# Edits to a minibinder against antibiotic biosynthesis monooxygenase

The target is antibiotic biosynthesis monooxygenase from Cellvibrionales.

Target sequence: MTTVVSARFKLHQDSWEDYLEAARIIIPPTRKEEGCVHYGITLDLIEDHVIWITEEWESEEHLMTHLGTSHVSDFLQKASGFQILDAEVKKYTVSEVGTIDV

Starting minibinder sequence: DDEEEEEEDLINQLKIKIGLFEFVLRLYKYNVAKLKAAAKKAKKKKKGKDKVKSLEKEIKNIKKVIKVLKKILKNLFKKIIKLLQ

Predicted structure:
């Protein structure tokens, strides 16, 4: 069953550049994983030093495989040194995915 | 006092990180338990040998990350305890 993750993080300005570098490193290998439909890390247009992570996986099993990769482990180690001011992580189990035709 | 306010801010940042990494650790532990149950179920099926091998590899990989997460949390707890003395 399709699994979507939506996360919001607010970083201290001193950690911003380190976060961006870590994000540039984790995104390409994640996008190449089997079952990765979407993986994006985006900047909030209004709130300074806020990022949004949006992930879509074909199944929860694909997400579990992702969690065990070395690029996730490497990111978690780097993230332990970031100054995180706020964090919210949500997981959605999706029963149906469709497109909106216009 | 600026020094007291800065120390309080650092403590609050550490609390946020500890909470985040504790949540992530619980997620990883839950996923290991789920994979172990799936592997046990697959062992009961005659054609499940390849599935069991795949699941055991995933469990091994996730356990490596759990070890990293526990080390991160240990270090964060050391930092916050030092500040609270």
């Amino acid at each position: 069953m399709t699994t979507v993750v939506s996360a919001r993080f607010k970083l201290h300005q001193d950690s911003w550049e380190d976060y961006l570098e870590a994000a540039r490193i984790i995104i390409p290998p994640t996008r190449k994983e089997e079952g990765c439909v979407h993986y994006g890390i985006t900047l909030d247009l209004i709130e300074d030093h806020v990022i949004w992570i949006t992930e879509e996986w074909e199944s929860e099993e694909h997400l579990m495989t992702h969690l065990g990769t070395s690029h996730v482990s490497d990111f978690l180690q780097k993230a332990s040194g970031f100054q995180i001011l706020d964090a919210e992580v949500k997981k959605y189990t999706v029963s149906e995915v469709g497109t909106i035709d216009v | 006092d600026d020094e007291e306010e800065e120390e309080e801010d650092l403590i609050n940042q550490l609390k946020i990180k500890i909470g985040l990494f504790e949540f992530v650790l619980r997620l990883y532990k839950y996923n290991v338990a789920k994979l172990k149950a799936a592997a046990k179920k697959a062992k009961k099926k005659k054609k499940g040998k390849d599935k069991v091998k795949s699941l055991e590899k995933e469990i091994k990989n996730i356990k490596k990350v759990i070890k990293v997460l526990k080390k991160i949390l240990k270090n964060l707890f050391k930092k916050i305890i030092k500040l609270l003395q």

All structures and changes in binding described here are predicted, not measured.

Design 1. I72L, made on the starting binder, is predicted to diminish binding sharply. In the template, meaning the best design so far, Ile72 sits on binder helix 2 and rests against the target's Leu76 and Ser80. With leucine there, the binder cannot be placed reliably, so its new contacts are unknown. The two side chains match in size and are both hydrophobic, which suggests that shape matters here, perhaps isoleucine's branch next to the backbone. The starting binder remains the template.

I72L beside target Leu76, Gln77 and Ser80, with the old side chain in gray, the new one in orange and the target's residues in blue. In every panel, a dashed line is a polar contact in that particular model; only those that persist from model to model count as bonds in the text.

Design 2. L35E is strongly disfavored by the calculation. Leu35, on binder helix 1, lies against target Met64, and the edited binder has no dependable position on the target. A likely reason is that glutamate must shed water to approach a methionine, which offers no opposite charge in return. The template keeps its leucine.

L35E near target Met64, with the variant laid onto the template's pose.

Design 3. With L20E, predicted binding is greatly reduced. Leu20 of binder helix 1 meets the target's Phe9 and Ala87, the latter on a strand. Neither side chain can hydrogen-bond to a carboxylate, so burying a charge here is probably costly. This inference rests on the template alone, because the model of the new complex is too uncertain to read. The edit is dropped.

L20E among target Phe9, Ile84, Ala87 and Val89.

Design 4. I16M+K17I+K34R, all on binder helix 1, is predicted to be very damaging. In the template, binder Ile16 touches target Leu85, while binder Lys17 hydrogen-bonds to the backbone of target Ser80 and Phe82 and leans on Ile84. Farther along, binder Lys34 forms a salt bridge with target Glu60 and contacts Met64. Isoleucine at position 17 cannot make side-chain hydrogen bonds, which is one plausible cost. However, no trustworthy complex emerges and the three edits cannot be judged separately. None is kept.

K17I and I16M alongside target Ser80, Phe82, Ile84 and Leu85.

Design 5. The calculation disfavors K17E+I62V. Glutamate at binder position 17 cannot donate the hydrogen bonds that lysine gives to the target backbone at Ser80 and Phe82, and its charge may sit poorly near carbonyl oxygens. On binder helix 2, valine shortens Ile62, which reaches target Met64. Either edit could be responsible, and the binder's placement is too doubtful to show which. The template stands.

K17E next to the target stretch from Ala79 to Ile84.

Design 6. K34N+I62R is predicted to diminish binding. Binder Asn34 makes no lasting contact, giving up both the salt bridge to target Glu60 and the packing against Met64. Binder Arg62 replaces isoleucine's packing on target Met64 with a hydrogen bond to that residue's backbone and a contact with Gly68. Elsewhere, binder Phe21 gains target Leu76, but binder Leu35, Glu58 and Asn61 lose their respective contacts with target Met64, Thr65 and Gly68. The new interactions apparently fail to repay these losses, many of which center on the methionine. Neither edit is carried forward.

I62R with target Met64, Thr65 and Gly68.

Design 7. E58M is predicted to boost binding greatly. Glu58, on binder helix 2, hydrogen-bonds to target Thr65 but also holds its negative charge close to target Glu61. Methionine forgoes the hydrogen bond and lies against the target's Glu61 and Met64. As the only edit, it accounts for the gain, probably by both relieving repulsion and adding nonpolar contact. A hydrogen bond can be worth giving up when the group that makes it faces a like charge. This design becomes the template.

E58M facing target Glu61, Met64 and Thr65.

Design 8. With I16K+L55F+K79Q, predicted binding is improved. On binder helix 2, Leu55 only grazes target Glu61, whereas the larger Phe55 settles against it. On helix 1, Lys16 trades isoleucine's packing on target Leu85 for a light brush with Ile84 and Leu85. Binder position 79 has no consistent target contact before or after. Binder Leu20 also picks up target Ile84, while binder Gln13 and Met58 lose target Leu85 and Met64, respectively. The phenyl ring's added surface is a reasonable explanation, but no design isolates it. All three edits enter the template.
════════════════════
**WHAT IS BEING ASKED:** Look through the entries above and quote exactly the lines from the line with "K17I and I16M" to the line with "E58M facing target Glu61, Met64 and Thr65.", counting both of those lines.

**YOUR RESPONSE:**
K17I and I16M alongside target Ser80, Phe82, Ile84 and Leu85.

Design 5. The calculation disfavors K17E+I62V. Glutamate at binder position 17 cannot donate the hydrogen bonds that lysine gives to the target backbone at Ser80 and Phe82, and its charge may sit poorly near carbonyl oxygens. On binder helix 2, valine shortens Ile62, which reaches target Met64. Either edit could be responsible, and the binder's placement is too doubtful to show which. The template stands.

K17E next to the target stretch from Ala79 to Ile84.

Design 6. K34N+I62R is predicted to diminish binding. Binder Asn34 makes no lasting contact, giving up both the salt bridge to target Glu60 and the packing against Met64. Binder Arg62 replaces isoleucine's packing on target Met64 with a hydrogen bond to that residue's backbone and a contact with Gly68. Elsewhere, binder Phe21 gains target Leu76, but binder Leu35, Glu58 and Asn61 lose their respective contacts with target Met64, Thr65 and Gly68. The new interactions apparently fail to repay these losses, many of which center on the methionine. Neither edit is carried forward.

I62R with target Met64, Thr65 and Gly68.

Design 7. E58M is predicted to boost binding greatly. Glu58, on binder helix 2, hydrogen-bonds to target Thr65 but also holds its negative charge close to target Glu61. Methionine forgoes the hydrogen bond and lies against the target's Glu61 and Met64. As the only edit, it accounts for the gain, probably by both relieving repulsion and adding nonpolar contact. A hydrogen bond can be worth giving up when the group that makes it faces a like charge. This design becomes the template.

E58M facing target Glu61, Met64 and Thr65.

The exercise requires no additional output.